The ex-wife of Chris Huhne – ex cabinet minister and Lib Dem MP Vicky Price will find out this week whether her defence of “marital coercion” has been successful in the defending charges of perverting the course of justice.

Rachel Horman head of Domestic Violence and Forced Marriage at Watson Ramsbottom solicitors believes that this archaic defence should be abolished.  “This defence comes from a time when women were considered to be the property of their husbands and had to do as they were told.  It presupposes that woman are weak cannot possibly defy the instructions of their husbands even when she knows that to do so would be a criminal offence. I am a passionate advocate for women’s rights but feel that this defence is just insulting.  For a start – it is only open to women and not men, even though we know that men can be victims of domestic abuse from their female partners.  Secondly it is only open to married women and not in cases where the couple may have co-habited for many years. Finally there is no requirement that the husband has to have exerted “coercive control” as we would define it now, eg. A pattern of controlling, abusive behaviour.”

“I have dealt with thousands of cases of domestic abuse and can think of countless cases where women have committed offences as they knew that if they didn’t they would be abused by their partners but this can also apply to men, co-habitees and same sex couples.

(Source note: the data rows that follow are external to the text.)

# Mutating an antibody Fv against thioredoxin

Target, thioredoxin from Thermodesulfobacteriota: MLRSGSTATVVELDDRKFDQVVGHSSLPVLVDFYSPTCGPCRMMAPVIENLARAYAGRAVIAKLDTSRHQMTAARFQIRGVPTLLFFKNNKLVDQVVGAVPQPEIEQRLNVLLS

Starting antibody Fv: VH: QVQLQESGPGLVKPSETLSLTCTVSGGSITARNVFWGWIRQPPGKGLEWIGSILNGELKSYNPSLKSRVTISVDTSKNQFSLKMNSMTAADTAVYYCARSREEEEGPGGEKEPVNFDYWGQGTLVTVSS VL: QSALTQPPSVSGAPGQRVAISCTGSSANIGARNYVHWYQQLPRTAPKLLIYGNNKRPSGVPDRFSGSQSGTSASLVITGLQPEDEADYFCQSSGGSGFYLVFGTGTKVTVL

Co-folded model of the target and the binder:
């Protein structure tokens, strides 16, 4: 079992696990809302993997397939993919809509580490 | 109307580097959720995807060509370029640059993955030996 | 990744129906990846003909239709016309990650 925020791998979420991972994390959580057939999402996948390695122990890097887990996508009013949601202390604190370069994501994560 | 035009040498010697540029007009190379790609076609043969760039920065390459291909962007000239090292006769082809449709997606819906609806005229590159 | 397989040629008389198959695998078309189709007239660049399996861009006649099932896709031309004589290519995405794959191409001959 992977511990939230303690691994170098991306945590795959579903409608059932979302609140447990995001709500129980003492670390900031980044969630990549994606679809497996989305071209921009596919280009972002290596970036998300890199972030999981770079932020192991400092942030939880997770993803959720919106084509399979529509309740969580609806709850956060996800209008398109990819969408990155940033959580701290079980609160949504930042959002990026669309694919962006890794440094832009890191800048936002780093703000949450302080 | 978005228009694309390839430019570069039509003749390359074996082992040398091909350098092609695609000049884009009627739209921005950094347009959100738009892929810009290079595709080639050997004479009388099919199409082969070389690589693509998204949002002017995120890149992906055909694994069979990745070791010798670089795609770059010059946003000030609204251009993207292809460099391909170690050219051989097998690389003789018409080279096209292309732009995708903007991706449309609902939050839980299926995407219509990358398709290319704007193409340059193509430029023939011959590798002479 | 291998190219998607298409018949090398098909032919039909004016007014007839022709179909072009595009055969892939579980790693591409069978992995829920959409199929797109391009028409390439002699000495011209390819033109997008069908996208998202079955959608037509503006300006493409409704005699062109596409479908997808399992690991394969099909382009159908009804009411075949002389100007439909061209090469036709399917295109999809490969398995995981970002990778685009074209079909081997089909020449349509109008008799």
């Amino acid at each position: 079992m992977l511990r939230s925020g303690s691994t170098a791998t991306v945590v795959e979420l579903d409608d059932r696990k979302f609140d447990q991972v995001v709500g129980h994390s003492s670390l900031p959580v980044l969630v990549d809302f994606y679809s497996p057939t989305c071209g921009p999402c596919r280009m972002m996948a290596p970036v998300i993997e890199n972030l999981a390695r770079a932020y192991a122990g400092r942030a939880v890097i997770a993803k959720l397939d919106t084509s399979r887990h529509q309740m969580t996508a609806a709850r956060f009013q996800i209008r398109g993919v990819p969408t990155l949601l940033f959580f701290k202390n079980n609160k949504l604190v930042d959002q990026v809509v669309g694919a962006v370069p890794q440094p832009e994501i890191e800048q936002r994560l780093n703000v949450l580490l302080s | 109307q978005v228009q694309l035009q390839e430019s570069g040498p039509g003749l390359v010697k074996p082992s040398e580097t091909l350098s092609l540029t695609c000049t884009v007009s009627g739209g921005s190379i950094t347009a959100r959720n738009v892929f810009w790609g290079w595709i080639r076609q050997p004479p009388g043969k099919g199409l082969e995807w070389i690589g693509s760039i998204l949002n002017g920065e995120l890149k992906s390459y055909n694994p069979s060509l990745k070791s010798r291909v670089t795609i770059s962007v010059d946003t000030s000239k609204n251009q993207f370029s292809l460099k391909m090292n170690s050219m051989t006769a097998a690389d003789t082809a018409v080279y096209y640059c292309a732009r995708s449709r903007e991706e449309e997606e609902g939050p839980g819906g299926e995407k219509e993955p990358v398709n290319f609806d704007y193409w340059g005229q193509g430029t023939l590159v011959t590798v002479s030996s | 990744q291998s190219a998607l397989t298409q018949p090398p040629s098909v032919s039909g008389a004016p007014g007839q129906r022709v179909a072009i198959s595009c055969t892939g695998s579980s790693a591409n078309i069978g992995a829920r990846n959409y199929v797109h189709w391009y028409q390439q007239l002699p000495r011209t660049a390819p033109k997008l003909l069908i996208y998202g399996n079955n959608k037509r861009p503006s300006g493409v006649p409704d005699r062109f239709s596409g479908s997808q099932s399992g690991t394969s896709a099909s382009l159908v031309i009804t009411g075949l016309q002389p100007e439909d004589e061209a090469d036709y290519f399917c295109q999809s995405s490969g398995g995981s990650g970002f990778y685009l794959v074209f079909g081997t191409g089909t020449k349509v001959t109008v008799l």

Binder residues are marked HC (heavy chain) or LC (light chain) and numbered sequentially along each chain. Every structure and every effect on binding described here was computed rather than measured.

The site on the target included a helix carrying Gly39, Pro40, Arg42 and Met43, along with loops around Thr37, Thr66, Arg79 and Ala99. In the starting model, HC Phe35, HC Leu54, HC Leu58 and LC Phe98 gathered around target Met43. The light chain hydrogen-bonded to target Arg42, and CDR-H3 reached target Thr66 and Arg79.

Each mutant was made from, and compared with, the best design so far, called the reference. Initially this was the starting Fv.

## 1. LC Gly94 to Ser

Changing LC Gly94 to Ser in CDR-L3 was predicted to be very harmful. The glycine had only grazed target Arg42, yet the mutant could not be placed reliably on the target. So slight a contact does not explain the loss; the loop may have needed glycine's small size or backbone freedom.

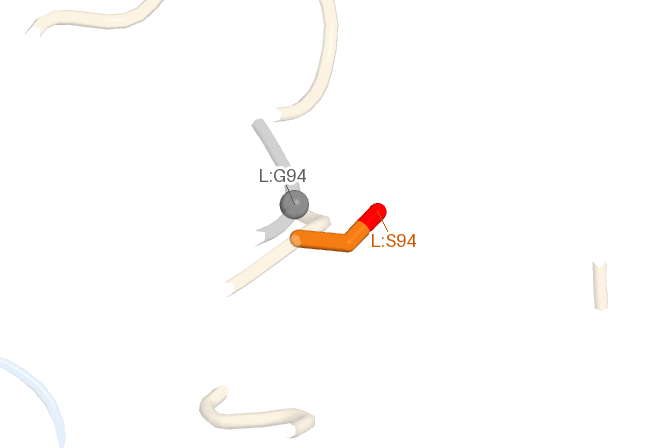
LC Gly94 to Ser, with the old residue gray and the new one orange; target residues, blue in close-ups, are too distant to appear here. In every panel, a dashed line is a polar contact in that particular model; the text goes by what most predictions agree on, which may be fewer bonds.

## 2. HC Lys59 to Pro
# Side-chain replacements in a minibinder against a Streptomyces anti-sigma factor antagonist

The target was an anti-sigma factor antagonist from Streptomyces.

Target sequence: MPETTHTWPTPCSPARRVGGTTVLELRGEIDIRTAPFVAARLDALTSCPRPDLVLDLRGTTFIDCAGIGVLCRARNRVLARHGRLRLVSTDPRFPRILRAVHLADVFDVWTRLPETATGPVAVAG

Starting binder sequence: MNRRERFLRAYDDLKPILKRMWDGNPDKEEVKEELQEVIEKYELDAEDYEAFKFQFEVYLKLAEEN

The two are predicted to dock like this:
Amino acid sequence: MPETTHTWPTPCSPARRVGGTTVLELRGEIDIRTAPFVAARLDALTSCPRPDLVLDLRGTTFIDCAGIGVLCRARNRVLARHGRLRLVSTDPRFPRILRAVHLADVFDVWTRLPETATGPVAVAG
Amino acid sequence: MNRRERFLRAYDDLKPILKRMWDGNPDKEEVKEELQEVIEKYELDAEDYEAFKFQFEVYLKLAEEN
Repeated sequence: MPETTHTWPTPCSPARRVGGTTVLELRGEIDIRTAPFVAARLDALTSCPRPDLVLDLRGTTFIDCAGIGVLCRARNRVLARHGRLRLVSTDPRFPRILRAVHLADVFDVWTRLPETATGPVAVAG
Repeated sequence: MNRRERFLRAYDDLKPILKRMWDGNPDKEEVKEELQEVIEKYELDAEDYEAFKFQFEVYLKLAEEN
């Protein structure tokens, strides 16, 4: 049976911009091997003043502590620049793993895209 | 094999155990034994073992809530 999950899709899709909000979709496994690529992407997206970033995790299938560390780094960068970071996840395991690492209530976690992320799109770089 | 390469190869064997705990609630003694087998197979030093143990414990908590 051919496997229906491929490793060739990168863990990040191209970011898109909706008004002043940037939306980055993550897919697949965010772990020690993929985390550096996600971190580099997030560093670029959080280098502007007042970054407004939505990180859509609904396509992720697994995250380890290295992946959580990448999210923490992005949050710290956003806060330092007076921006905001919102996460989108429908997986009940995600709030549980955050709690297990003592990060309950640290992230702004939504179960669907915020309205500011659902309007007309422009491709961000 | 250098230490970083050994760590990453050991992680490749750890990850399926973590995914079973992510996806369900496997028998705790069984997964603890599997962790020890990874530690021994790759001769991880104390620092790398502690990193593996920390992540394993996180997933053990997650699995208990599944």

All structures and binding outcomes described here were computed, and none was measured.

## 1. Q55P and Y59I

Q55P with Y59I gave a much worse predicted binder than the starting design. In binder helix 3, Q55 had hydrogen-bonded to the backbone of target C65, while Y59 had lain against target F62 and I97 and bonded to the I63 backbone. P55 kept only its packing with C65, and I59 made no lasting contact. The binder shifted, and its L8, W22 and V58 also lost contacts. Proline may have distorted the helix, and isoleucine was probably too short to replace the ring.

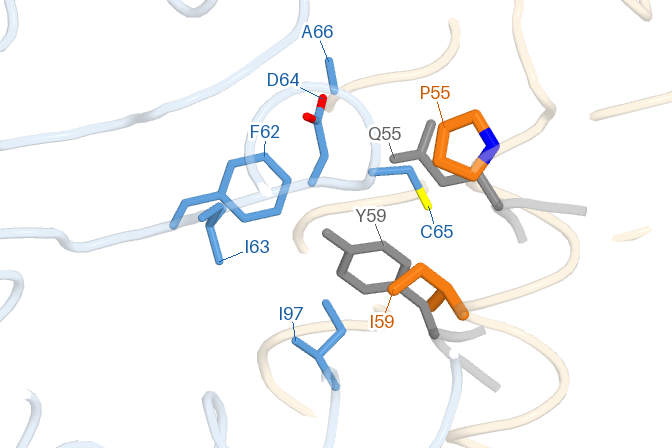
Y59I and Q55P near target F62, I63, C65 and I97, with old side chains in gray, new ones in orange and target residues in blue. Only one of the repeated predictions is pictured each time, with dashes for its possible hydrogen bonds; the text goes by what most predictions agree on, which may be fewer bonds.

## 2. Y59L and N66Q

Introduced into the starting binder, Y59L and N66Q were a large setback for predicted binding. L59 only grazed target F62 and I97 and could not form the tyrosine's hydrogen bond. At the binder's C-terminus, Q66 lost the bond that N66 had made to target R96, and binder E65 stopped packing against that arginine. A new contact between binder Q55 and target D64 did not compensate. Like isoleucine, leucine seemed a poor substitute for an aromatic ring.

It would be far fairer for all concerned to repeal the defence of marital duress and replace it with a modernisation of the defence of duress which is open to all however currently requires a threat of immediate serious violence which would cause another person to act the same way.  This would not be appropriate for all victims of Domestic Abuse who may not be experiencing actual violence but are being continually bullied and subject to psychological terrorism.  The existence of and devastating impact of domestic abuse and coercive control has already been accepted by the government who in September 2012 announced that they were to change the guidelines followed by the police and CPS to encourage them to take action in these domestic abuse situations where there may not have been actual violence and also in November 2012 when the government announced a new criminal offence of stalking.  A victim of stalking and coercive control would not need a threat of violence to be terrified for their life such is the effect of the ordeal they have suffered so the defence of duress must be updated to reflect that – this would of course be open to all, regardless of gender or marital status and would not propagate the view that women are expected to do whatever their husbands tell them and therefore the poor dears should be let off.”